Paloma contemplated suicide, but will blossom like the camellias Renee grew. Renee died the moment she found a reason to live.
It was released as a film, “The Hedgehog” in 2011. It’s on Netflix and I’ll watch it tomorrow, ‘cos tonight’s “Downton Abbey“. It’s not like I don’t know how it ENDS!
FINAL THOUGHTS: I loved it. I hated it. It was totally worth reading. Twice.
What did YOU think?
By Muriel Barbery and translated by Alison Anderson, “The Elegance of the Hedgehog” was a best seller in France and several other countries. The novel’s two narrators alternate chapters, but the book is dominated by Renée, a widowed concierge in her 50s who calls herself “short, ugly and plump,” a self-consciously stereotypical working-class nobody. She is also an autodidact — “a permanent traitor to my archetype,” as she drolly puts it — who takes refuge in aesthetics and ideas but thinks life will be easier if she never lets her knowledge show.

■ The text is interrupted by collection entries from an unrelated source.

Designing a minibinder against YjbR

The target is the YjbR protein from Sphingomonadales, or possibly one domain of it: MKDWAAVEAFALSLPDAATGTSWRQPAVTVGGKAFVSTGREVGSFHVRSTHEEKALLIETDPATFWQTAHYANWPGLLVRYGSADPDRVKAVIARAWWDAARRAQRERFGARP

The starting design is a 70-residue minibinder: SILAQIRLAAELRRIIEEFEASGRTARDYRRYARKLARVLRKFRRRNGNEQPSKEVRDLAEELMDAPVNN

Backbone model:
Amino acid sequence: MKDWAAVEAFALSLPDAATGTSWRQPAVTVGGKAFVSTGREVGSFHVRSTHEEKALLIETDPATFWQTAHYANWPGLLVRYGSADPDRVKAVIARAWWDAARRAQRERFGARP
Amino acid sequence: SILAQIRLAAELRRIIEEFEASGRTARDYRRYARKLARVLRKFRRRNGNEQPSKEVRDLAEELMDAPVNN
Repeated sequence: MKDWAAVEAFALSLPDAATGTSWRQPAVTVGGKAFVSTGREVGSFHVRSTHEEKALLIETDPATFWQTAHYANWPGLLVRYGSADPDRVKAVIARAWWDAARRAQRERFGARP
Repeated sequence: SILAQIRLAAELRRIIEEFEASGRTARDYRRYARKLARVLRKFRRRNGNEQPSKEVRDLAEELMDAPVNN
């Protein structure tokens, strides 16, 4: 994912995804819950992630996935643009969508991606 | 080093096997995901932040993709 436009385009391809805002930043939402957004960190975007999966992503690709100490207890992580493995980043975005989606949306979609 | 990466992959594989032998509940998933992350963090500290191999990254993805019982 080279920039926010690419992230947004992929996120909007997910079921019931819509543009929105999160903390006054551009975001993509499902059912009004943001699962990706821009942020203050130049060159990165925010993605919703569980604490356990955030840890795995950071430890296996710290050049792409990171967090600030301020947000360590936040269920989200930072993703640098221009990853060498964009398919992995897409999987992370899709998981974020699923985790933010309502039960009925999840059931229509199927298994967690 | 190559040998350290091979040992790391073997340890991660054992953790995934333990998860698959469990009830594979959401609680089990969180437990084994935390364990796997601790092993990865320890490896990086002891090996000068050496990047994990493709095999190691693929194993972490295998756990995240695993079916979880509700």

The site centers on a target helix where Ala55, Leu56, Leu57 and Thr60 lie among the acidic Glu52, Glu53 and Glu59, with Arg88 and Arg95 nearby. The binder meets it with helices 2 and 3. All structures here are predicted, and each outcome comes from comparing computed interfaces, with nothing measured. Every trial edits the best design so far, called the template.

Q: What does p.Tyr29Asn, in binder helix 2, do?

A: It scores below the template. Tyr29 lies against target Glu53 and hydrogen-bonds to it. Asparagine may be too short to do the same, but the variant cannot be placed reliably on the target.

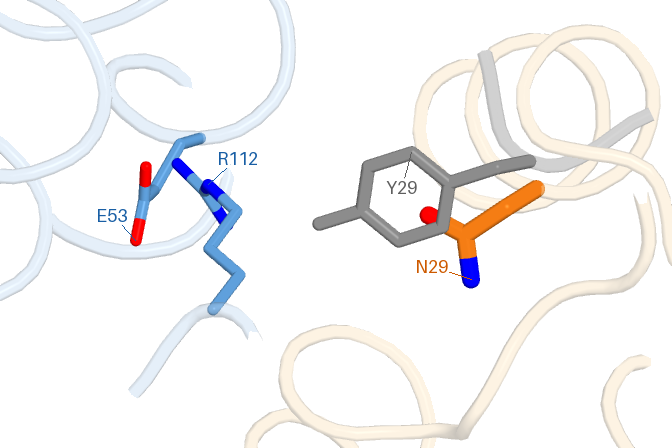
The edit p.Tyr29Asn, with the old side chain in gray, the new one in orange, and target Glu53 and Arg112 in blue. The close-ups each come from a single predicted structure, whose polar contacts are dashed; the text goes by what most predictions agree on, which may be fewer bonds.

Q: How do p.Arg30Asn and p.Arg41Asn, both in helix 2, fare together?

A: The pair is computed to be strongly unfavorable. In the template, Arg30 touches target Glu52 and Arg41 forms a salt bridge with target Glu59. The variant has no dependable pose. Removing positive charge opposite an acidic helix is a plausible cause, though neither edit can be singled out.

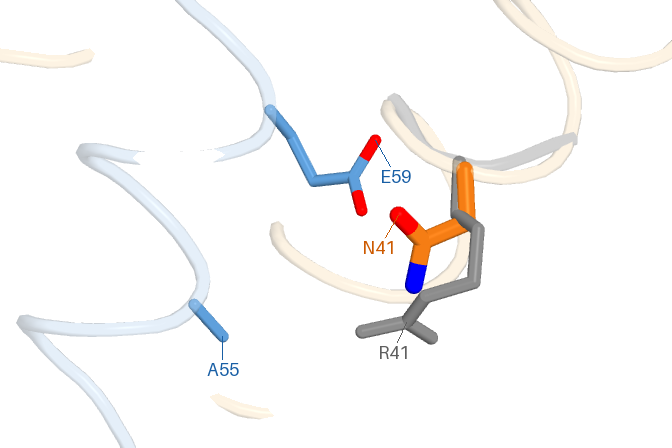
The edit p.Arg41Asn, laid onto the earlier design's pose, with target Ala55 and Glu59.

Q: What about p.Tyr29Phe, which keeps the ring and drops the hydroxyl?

Her unlikely counterpart is Paloma, a precocious 12-year-old whose family lives in the fashionable building Renée cares for. Paloma believes the world is so meaningless that she plans to commit suicide when she turns 13.
Renée’s story is addressed to no one, while Paloma’s takes the form of a notebook crammed with what she labels “profound thoughts.” Both create eloquent little essays on time, beauty and the meaning of life, Renée with erudition and Paloma with adolescent brio.
Both skewer the class-conscious people in the building: Paloma observes the inanity of her parents and her sister while Renée knows that such supposedly bright lights never see past the net shopping bag she carries, its epicurean food hidden beneath turnips. Both appreciate beauty. What Renée calls “a suspension of time that is the sign of a great illumination,” Paloma experiences while watching a rosebud fall.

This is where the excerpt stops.